Böyle Buyurdu Zerdüşt’te “çöl büyür,” der Nietzsche; “vay hâline içinde çöl saklayanın.” Nietzsche’nin büyüyen çölü, temelde modern insanın içindeki boşluğu sembolize eder. Geleneksel değerlerin ve anlamın yitirilişinden kaynaklanan boşluktur bu. Nietzsche’ye göre, boşluğun yerini yeni değerler ve anlamlarla dolduramayan insan, bir anlam kriziyle karşı karşıya kalır. Çöl, anlamsızlıktır. Aynı zamanda anlam arayışıdır. Boşluktur, yalnızlıktır, ümitsizliktir, yok oluştur. Aynı zamanda yeniden varoluştur. Çölü aşmaya cesareti olanlar için yeni değerlerin ve anlamların kaynağıdır.

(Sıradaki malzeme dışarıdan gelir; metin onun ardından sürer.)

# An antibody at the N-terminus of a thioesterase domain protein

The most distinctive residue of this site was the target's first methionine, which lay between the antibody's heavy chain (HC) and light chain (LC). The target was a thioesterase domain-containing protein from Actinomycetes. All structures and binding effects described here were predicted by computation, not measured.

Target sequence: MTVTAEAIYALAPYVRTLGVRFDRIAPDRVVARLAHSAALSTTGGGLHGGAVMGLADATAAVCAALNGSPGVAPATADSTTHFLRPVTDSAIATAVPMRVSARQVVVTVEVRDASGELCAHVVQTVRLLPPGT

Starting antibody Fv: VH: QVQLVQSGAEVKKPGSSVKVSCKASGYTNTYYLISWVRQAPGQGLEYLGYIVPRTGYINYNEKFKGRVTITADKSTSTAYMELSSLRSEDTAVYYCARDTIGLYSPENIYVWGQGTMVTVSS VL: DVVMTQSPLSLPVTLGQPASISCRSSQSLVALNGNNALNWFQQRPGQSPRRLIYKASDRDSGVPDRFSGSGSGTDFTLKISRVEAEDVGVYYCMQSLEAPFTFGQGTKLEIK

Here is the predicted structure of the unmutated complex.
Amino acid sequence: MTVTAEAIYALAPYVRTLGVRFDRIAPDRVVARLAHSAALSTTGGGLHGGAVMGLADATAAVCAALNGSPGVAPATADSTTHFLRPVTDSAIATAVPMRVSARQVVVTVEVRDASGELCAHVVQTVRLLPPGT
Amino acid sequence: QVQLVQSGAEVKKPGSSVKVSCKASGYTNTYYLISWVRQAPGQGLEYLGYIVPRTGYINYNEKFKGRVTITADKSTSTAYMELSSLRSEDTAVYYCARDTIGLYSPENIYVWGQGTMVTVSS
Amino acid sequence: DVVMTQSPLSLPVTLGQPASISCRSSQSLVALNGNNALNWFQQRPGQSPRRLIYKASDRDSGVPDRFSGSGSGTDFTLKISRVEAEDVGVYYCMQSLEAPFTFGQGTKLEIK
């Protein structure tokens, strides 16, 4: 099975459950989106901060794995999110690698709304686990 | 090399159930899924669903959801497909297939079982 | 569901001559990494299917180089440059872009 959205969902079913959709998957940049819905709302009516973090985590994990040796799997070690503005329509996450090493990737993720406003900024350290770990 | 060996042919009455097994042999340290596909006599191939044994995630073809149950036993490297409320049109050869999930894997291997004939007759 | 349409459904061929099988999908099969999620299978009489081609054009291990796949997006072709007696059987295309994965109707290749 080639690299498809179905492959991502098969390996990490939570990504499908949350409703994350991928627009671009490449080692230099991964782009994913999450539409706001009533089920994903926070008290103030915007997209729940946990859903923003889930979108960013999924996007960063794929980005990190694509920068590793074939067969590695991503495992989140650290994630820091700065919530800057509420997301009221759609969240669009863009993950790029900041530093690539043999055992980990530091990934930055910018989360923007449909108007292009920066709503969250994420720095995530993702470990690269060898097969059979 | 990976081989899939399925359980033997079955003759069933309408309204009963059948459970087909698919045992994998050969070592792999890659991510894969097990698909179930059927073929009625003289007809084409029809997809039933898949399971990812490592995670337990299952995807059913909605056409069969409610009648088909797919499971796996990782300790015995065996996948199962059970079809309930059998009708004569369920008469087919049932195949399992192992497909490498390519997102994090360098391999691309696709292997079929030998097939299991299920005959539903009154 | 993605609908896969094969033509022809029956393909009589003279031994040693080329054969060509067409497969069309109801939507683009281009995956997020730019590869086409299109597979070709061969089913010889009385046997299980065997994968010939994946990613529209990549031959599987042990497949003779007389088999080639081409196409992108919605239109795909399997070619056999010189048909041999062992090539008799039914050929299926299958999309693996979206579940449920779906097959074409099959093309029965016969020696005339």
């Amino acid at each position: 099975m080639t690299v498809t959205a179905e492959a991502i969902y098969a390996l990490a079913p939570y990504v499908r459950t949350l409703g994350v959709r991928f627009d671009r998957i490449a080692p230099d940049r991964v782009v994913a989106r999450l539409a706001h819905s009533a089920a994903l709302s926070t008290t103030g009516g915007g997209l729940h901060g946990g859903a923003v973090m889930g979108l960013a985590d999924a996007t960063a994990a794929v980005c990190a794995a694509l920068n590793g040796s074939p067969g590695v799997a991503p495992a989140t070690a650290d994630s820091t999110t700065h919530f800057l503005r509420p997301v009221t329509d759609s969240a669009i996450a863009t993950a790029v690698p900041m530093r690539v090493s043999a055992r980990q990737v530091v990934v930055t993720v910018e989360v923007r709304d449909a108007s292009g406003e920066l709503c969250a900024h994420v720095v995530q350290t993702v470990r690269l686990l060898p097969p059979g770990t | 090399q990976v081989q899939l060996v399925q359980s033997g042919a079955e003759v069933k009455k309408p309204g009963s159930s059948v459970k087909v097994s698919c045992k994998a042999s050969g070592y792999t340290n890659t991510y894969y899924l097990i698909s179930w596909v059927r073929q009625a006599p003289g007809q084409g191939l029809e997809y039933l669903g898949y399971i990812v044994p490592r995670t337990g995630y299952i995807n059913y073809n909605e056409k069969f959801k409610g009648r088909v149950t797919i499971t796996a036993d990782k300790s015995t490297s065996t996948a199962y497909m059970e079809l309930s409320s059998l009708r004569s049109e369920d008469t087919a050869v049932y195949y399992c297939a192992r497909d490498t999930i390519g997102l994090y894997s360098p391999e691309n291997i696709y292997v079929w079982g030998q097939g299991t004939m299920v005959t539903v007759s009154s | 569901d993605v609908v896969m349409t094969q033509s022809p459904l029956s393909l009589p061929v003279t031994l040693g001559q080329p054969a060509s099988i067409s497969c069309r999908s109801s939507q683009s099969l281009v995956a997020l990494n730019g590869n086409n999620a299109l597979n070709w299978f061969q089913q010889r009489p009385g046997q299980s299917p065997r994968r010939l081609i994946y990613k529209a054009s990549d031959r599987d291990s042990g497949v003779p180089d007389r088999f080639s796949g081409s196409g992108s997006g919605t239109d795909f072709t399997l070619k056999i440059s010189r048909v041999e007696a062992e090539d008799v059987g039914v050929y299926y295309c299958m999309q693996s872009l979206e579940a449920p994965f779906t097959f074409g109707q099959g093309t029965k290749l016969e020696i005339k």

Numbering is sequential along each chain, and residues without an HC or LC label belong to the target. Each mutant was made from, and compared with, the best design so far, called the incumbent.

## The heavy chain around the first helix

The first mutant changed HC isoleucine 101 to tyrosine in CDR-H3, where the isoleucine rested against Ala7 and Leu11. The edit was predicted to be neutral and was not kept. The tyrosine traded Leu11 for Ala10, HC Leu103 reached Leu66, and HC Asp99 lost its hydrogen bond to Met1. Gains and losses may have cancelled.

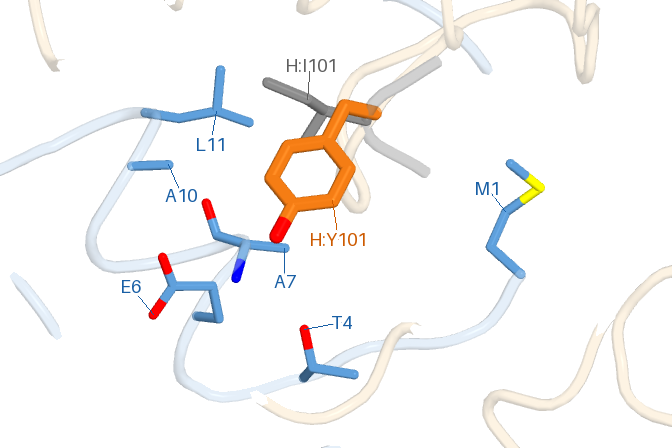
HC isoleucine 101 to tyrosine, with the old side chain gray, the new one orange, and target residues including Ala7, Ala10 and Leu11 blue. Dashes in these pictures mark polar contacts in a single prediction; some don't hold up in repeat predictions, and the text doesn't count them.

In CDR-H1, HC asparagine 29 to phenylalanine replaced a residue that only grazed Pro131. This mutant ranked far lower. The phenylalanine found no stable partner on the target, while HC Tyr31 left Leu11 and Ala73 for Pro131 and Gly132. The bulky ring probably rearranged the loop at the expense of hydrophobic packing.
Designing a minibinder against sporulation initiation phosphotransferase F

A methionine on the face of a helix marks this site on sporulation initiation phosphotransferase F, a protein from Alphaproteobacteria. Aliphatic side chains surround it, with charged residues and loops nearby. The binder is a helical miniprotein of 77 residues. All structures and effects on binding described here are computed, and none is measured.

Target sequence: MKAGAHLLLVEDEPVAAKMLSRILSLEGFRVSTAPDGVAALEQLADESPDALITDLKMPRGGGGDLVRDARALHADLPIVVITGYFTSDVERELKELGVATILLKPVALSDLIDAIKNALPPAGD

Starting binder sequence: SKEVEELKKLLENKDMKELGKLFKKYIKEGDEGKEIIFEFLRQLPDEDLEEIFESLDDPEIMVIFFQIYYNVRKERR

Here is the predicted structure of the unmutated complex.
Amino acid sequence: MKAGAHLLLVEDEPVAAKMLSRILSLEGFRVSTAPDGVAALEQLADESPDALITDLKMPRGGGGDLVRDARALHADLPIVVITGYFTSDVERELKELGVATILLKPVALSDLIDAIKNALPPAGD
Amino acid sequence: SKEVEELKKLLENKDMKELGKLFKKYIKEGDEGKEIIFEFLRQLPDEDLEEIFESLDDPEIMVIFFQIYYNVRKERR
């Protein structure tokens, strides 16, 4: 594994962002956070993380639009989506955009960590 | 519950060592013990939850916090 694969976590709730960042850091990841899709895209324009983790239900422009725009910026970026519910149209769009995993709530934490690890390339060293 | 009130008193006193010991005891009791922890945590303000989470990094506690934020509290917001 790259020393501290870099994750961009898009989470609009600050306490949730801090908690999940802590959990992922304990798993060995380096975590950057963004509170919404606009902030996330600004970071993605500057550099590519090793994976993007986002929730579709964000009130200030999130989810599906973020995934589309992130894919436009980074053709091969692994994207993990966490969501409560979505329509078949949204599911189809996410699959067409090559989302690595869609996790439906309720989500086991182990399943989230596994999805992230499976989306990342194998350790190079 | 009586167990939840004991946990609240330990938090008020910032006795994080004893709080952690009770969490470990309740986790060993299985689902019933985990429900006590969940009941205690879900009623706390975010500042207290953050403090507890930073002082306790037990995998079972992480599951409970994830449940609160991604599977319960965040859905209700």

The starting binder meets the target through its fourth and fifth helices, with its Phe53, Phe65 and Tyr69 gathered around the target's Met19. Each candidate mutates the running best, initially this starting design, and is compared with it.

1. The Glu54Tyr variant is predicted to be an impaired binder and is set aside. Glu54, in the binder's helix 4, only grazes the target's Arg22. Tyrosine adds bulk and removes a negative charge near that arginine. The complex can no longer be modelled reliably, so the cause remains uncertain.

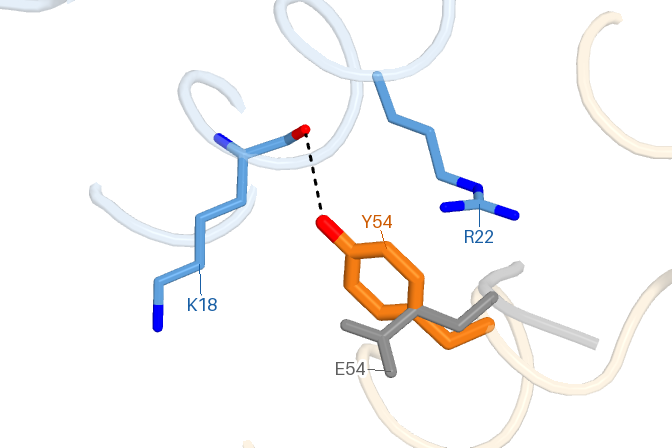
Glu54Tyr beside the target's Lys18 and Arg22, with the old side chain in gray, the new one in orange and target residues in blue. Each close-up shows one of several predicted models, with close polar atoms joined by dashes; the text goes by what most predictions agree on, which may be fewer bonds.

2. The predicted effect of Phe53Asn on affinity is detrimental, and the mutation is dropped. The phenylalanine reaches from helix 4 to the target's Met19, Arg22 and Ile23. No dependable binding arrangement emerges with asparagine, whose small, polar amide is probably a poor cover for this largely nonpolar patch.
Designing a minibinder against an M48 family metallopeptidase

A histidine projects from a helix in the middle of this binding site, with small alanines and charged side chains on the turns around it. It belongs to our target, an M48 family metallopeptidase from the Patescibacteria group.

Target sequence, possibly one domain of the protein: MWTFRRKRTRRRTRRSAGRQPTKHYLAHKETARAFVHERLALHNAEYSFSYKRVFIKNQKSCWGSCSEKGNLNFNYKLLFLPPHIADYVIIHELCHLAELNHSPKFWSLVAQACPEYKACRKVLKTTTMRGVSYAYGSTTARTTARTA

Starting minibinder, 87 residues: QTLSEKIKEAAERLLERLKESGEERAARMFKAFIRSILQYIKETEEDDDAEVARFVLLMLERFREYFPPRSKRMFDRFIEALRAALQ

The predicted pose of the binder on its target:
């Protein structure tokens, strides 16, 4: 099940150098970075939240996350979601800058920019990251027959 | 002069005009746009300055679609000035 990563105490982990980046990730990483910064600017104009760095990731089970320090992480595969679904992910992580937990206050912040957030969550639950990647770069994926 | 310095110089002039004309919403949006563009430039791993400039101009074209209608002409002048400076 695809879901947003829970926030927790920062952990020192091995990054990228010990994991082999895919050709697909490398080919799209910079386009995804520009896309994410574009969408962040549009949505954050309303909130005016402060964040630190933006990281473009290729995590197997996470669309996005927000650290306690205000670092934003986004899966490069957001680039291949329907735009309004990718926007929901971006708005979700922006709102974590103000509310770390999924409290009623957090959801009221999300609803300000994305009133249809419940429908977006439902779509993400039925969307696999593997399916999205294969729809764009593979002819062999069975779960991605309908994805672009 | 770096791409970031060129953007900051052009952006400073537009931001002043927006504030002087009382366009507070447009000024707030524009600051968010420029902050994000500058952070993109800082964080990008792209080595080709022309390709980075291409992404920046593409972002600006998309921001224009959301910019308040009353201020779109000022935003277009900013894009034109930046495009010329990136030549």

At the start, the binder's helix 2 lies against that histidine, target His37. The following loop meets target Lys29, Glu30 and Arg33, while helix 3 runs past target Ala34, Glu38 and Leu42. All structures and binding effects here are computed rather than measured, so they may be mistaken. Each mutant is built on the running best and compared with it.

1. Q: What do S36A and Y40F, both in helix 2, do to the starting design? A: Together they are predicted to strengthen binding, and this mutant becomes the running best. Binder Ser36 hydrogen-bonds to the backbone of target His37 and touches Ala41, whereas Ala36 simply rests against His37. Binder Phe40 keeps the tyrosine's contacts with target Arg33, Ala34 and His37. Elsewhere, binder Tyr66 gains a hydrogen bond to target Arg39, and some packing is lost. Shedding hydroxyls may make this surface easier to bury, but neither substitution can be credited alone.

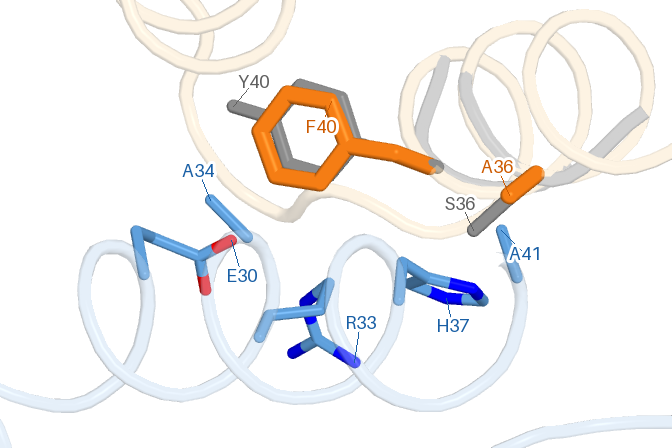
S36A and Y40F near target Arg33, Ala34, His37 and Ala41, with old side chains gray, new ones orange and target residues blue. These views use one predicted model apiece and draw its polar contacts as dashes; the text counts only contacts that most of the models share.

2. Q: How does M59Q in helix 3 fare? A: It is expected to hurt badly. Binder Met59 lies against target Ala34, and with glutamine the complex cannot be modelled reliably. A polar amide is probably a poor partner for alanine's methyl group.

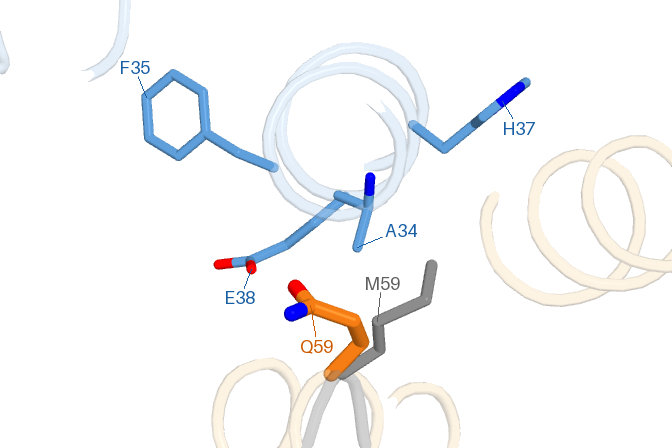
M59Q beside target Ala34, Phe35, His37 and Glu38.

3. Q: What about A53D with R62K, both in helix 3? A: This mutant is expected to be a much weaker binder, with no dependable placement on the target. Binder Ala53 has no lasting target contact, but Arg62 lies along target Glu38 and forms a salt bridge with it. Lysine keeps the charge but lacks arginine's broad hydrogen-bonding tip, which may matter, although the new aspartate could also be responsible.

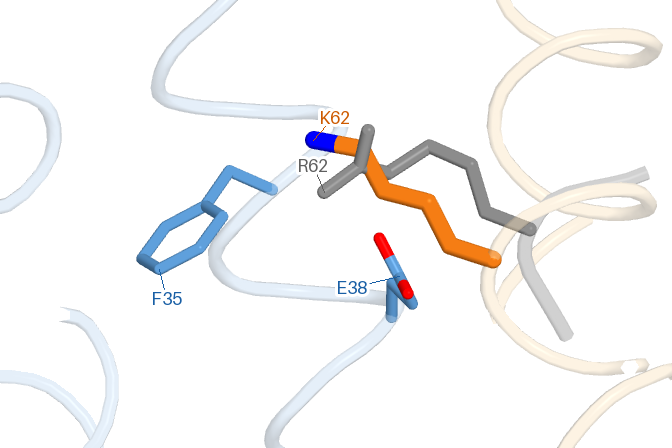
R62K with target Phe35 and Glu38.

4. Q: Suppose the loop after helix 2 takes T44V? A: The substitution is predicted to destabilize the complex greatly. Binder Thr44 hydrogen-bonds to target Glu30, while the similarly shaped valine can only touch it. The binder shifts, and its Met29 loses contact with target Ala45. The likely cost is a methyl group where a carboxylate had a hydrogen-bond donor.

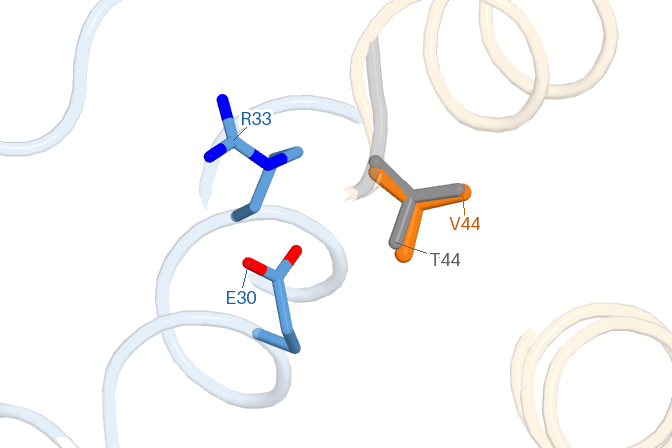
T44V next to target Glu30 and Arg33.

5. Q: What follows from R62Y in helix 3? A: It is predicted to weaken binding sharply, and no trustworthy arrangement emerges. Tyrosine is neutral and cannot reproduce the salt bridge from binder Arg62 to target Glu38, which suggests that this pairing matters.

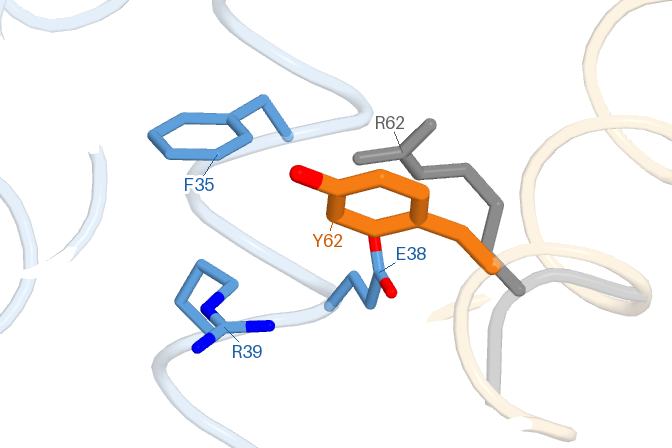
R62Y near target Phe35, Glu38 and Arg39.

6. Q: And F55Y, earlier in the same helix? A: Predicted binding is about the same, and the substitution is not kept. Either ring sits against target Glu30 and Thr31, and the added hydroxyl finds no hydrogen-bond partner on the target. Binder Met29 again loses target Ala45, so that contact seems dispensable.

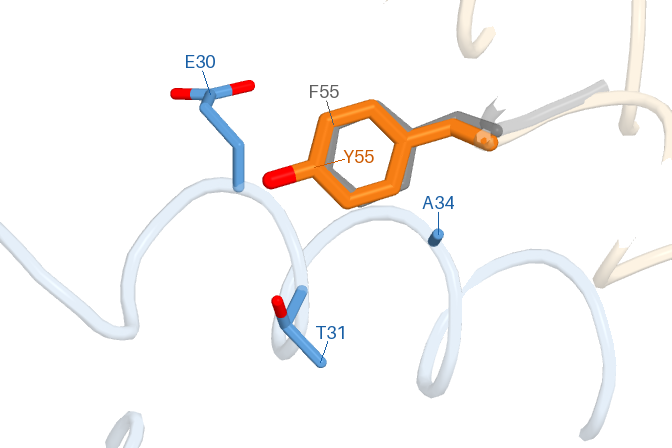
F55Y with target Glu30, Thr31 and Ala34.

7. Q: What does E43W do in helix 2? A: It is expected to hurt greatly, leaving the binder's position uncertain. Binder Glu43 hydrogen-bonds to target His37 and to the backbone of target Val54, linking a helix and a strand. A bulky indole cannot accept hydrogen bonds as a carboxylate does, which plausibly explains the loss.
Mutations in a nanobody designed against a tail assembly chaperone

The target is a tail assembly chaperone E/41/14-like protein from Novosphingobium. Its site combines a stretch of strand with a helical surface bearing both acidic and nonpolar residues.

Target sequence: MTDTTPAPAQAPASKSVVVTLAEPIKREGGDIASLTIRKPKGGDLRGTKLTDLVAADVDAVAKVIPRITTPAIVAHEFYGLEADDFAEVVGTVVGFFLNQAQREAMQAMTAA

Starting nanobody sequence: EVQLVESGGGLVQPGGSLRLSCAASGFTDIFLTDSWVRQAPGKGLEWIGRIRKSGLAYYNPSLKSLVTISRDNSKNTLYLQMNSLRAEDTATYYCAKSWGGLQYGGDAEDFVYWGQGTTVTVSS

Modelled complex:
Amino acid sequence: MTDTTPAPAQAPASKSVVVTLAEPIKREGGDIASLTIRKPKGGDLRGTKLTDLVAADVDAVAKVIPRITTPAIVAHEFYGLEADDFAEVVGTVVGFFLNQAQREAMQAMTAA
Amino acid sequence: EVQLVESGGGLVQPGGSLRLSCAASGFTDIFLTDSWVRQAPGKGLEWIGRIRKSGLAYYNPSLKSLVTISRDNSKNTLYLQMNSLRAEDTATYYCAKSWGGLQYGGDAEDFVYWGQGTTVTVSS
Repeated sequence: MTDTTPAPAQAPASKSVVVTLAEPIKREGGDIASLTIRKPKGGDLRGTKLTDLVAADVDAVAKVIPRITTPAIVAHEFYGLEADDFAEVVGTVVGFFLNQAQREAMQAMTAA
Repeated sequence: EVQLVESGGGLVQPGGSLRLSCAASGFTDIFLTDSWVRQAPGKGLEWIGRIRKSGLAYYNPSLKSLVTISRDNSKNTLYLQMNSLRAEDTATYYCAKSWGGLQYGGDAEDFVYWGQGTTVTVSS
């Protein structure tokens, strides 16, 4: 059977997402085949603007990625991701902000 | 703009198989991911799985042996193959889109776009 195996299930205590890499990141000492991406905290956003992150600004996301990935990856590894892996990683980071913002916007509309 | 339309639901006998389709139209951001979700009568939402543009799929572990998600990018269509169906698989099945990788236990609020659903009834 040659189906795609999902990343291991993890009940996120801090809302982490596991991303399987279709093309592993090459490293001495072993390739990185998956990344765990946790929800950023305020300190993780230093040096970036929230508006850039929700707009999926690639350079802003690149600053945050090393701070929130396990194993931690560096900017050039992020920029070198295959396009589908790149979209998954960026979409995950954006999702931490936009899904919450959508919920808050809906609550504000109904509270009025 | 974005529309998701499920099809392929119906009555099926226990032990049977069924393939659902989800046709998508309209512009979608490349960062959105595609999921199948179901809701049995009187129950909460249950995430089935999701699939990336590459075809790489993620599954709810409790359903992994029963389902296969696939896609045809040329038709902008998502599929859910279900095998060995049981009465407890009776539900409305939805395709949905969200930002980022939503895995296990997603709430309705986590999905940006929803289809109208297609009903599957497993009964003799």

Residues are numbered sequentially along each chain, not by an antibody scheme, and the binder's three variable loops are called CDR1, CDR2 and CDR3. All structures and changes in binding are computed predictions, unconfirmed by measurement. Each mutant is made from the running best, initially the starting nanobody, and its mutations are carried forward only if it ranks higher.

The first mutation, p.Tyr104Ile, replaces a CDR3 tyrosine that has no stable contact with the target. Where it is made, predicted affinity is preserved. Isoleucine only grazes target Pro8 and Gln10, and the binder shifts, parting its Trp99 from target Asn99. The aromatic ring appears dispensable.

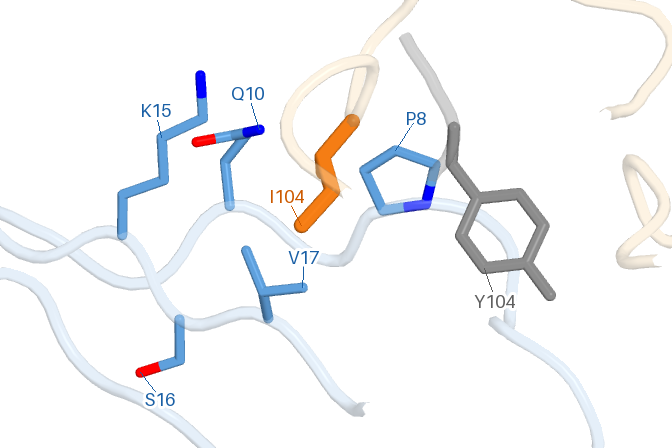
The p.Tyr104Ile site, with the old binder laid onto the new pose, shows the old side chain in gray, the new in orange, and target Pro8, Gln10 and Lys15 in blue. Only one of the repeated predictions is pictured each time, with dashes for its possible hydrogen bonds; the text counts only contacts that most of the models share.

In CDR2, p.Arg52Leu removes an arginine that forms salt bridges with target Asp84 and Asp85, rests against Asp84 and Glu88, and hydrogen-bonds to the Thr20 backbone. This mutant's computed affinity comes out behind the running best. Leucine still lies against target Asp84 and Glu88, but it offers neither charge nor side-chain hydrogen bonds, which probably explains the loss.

Durmadan büyüyen o çöle daha bir yığın anlam yüklemek mümkündür. Verimsiz, çorak topraklardan müteşekkil olan bu yer, size karnınızı doyuracak pek bir şey vermese de taşıdığı sembolik anlamlar bakımından bir hayli zengin ve verimlidir. Belki de Nietzsche gibi pek çok filozofun çöl üzerine düşünüp durmaları bundadır: Çöl, bereketli bir metaforlar diyarıdır. Sinemanın böylesine elverişli toprakları ziyaret etmemesi mümkün mü? Çöl, sinema için hem fiziksel bir mekân hem de güçlü bir simgesel anlatım aracı olarak eşsiz olanaklar sağlar. Bir mekân olarak çöl, rengi, ışığı, göz alıcı ve pürüzsüz kum tepeleri, sıra dışı kaya oluşumları ve alabildiğine geniş, sınırsız gökyüzü sunumuyla büyüleyici manzaralar yaratır. Ayrıca, ışık ve gölge arasındaki keskin kontrast, filmin görsel estetiğini çarpıcı bir biçimde zenginleştirir. Simgesel bir anlatım aracı olaraksa çölün sundukları bundan çok daha derin ve katmanlıdır.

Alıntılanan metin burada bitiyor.